La chambre criminelle spécialisée dans les affaires de corruption financière près le tribunal de première instance de Tunis a condamné l’homme d’affaires Chafik Jarraya à un an de prison pour falsification.
Cette nouvelle peine vient s’ajouter à une longue série de condamnations prononcées dans plusieurs dossiers, dont certaines ont donné lieu à des cumuls théoriques de plusieurs dizaines d’années de prison.
Un verdict rendu par la chambre spécialisée
La juridiction compétente en matière de corruption financière a tranché. La chambre criminelle près le tribunal de première instance de Tunis a condamné Chafik Jarraya à une peine d’un an de prison pour des faits de falsification, à l’issue de l’examen d’un nouveau dossier inscrit à son rôle.
Ce jugement s’inscrit dans la continuité d’un long feuilleton judiciaire qui accompagne l’homme d’affaires depuis plusieurs années. Dans cette affaire précise, Chafik Jarraya a comparu en état de liberté. Cette situation procédurale ne signifie toutefois pas qu’il se trouve hors de prison.
L’intéressé fait en effet déjà l’objet de mandats de dépôt dans le cadre d’autres dossiers distincts, également liés à des affaires de corruption financière.

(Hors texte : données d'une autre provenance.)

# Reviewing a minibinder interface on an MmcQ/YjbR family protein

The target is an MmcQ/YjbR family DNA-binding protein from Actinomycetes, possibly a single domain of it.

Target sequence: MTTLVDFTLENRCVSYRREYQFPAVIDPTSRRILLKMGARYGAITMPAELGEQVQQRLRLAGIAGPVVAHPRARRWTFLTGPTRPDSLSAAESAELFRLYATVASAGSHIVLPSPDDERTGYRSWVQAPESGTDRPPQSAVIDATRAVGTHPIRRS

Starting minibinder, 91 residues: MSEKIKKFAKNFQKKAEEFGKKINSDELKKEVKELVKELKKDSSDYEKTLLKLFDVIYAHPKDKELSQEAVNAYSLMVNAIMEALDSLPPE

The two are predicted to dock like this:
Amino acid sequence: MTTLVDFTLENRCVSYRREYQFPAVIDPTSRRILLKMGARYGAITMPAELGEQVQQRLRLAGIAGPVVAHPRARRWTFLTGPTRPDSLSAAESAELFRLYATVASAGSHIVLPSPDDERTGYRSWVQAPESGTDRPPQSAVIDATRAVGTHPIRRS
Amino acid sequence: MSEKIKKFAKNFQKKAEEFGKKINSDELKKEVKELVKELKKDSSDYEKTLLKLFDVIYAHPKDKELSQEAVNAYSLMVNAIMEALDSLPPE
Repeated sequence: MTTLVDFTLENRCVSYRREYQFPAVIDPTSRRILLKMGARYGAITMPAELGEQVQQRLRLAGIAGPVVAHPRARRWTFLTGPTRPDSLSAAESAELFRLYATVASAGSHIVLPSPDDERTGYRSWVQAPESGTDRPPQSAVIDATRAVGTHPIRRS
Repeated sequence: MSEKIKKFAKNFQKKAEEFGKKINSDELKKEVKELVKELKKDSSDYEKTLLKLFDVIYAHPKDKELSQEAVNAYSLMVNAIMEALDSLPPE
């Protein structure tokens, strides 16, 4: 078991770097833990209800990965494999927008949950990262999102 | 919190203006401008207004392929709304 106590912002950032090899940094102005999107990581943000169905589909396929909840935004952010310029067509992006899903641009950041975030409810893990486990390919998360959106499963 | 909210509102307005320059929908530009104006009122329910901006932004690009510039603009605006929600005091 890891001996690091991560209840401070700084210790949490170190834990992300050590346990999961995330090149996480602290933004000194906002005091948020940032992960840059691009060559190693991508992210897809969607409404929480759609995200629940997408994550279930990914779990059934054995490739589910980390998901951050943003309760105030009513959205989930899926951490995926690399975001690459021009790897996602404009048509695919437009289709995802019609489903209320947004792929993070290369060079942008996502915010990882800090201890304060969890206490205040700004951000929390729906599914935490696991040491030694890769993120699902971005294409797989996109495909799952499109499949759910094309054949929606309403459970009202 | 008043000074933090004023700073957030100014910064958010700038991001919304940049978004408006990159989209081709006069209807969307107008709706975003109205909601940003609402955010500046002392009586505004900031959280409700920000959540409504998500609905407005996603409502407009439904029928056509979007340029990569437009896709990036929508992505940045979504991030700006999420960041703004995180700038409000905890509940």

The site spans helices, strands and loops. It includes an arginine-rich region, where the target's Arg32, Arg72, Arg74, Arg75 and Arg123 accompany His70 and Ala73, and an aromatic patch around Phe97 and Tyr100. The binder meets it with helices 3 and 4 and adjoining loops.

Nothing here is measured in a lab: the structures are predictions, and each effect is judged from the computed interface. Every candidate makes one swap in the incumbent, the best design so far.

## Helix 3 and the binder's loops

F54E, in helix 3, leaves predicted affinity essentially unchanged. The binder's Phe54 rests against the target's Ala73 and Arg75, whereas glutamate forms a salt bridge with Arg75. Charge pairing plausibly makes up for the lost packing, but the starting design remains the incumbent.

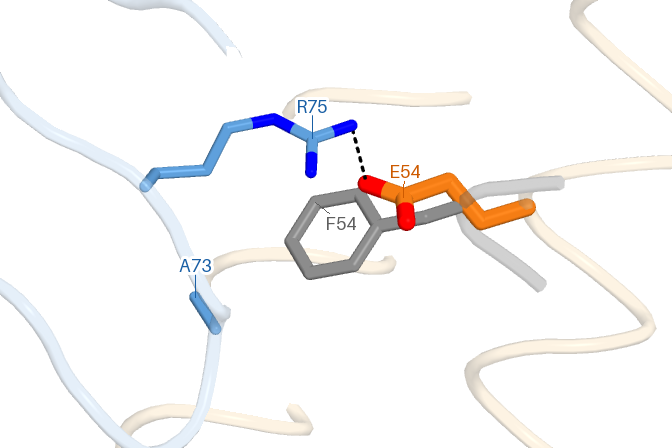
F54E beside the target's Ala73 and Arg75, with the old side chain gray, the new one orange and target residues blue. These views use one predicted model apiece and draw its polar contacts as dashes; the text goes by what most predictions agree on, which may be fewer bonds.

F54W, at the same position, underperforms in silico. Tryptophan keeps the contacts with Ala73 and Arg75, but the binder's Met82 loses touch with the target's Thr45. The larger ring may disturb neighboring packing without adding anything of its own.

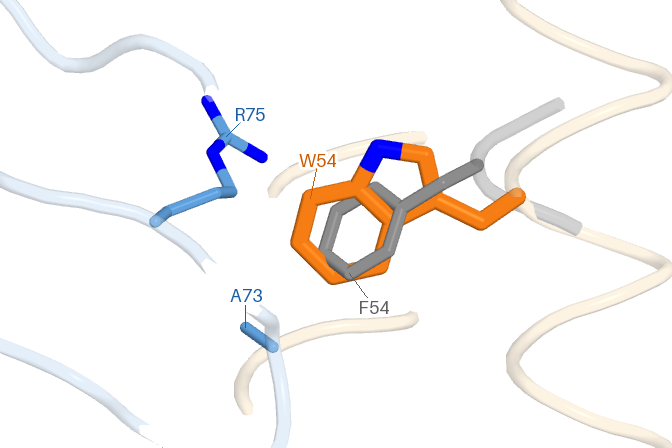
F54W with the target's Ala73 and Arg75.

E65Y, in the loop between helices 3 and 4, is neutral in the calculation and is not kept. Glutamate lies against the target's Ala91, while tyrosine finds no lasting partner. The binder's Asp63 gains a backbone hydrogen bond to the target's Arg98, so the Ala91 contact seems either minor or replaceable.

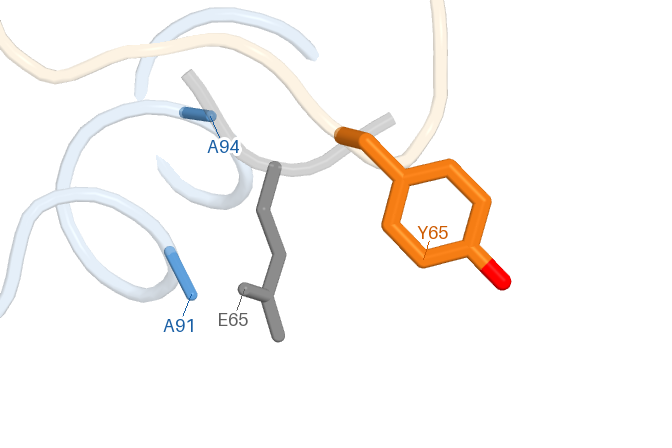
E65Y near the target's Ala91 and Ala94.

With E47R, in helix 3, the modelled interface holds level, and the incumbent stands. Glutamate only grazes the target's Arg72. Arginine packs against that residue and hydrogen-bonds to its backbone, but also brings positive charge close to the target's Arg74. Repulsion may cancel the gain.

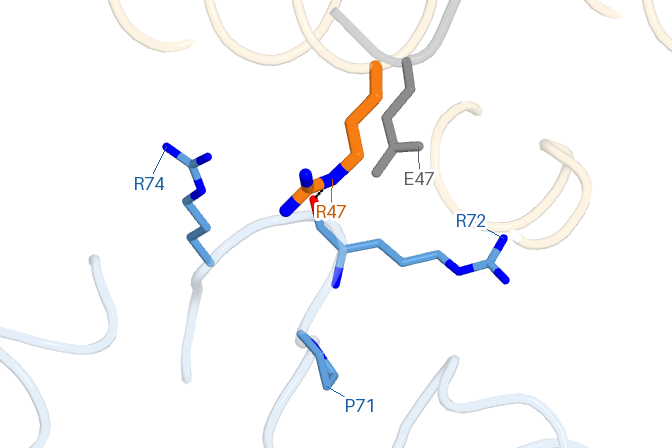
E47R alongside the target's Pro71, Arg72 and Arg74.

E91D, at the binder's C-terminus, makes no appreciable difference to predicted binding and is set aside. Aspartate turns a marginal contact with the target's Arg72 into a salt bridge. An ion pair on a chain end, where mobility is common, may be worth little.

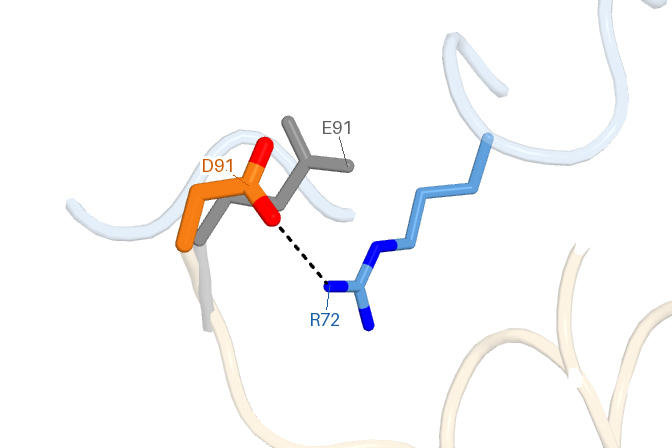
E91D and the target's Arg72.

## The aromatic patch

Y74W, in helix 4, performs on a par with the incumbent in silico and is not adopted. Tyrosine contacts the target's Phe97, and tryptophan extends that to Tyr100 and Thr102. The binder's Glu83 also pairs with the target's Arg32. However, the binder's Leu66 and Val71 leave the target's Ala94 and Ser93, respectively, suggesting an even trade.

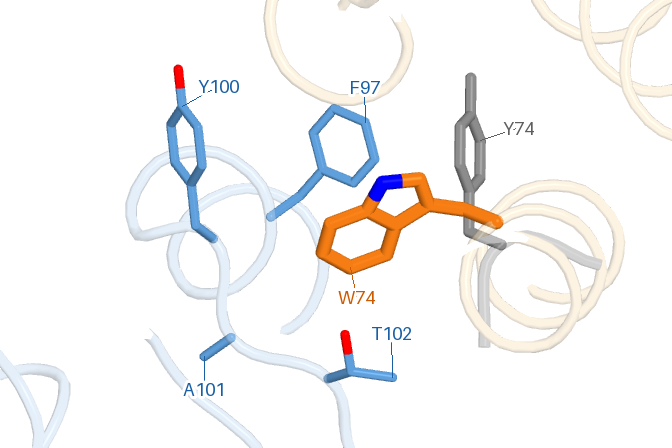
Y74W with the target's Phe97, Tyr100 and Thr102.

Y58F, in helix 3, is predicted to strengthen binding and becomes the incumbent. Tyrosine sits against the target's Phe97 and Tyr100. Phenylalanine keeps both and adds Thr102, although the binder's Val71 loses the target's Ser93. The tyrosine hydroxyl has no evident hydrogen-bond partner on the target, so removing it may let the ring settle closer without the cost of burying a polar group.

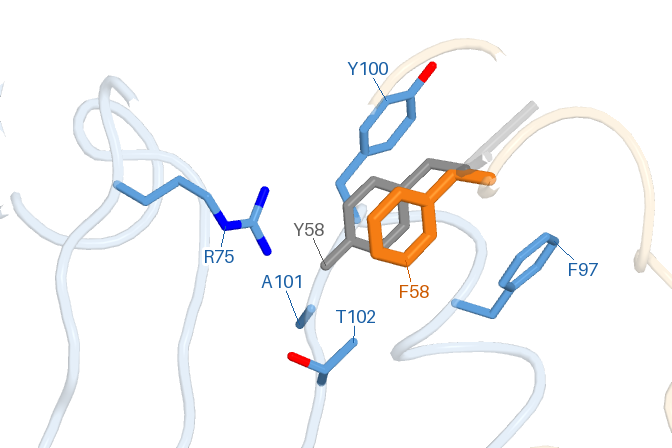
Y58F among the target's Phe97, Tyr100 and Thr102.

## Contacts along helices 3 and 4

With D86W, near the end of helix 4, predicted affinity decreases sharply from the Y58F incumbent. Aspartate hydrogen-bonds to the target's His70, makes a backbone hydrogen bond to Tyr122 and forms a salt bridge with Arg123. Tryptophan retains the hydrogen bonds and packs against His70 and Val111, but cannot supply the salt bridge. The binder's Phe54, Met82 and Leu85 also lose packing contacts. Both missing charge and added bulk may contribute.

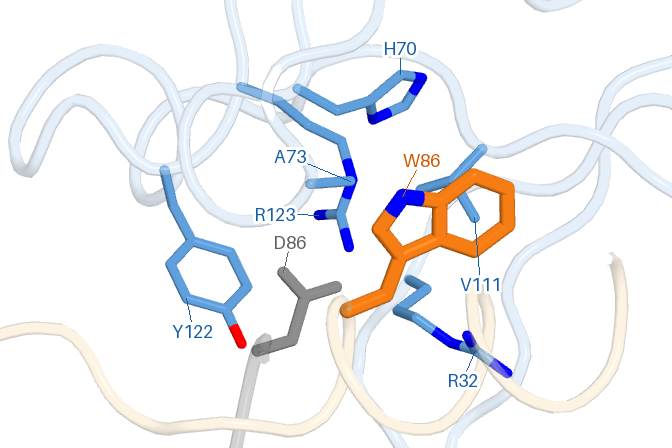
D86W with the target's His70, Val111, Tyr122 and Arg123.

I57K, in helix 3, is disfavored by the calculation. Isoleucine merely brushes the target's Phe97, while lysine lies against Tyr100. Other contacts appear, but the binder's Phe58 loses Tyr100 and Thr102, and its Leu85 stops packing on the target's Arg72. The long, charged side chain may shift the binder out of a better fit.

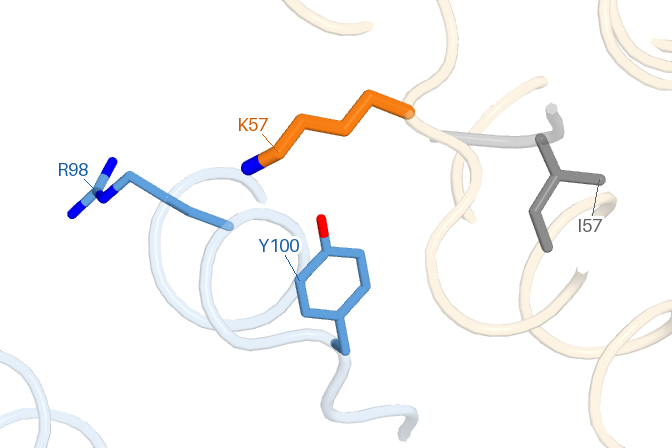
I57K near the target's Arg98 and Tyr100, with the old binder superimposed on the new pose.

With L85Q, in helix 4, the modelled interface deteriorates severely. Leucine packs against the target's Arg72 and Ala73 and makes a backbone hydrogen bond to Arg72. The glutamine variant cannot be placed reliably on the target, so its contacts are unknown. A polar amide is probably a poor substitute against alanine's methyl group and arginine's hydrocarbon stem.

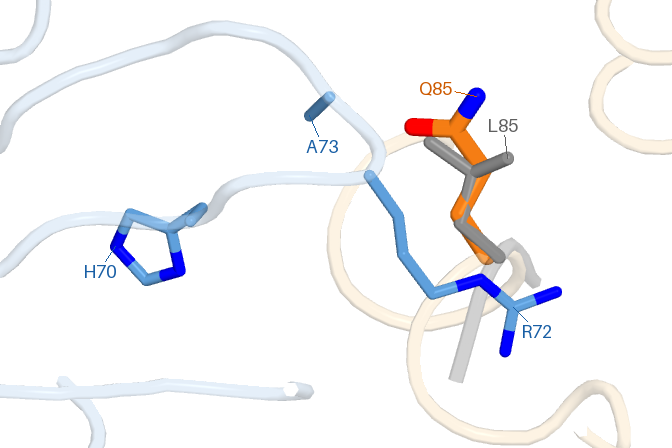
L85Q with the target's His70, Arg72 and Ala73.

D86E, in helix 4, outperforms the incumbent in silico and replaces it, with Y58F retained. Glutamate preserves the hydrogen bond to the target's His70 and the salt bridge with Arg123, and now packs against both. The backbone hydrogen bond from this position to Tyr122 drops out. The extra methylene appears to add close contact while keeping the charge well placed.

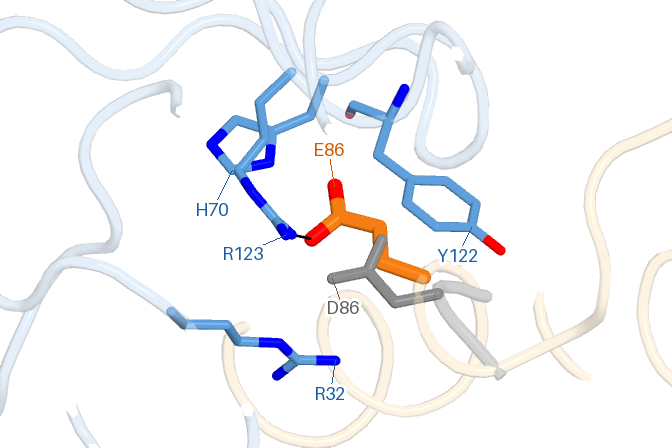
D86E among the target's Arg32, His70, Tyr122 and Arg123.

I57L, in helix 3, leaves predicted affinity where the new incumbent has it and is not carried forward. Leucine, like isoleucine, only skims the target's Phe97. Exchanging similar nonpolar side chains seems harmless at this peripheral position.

Des condamnations multiples
Au fil des procédures, plusieurs juridictions ont prononcé contre Chafik Jarraya des condamnations dans des affaires distinctes. Dans certains dossiers, l’addition arithmétique des peines prononcées a conduit à des cumuls théoriques extrêmement élevés, atteignant plusieurs dizaines d’années de prison, et même, dans certaines décisions, près d’une centaine d’années.
La peine d’un an de prison prononcée dans l’affaire de falsification vient donc s’ajouter à un passif judiciaire déjà très lourd, marqué par une multiplicité de poursuites, de jugements et de décisions parfois contradictoires selon les degrés de juridiction.
La situation pénale globale de Chafik Jarraya reste ainsi suspendue à l’issue définitive des différentes procédures en cours et aux décisions finales concernant l’application ou non de la confusion des peines.
Un lourd passif judiciaire
Chafik Jarraya a été arrêté le 24 mai 2017. Fin mai 2017, le Parquet militaire diligentait une enquête contre lui et délivrait un mandat de dépôt à son encontre. Il est accusé, entre autres, d’atteinte à la sûreté de l’Etat, de trahison et d’intelligence avec une puissance étrangère en temps de paix.
En mai 2021, il a été notamment condamné à dix ans de prison pour falsification de contrats de vente de biens confisqués.
En décembre 2024, la sixième chambre correctionnelle bis, spécialisée dans les affaires de corruption financière au Tribunal de première instance de Tunis, a condamné l’homme d’affaires à une peine de cinq ans de prison ferme pour chacune des 19 affaires le concernant, portant le total de sa condamnation à 95 ans de réclusion.
En mai 2025, la chambre correctionnelle spécialisée dans les affaires de corruption auprès de la Cour d’appel de Tunis a toutefois décidé de regrouper les peines prononcées à son encontre, réduisant ainsi la durée totale d’emprisonnement de 101 ans à 4 ans.
En février 2025, il a encore été condamné à trois ans de prison et à une amende de deux millions de dinars dans une affaire concernant un immeuble construit aux Berges du Lac, dont la hauteur ne respecte pas les réglementations aériennes.
En juillet 2025, Chafik Jarraya a été condamné à seize ans de prison dans le cadre de quatre affaires le concernant, liées à des contrats de vente de biens confisqués.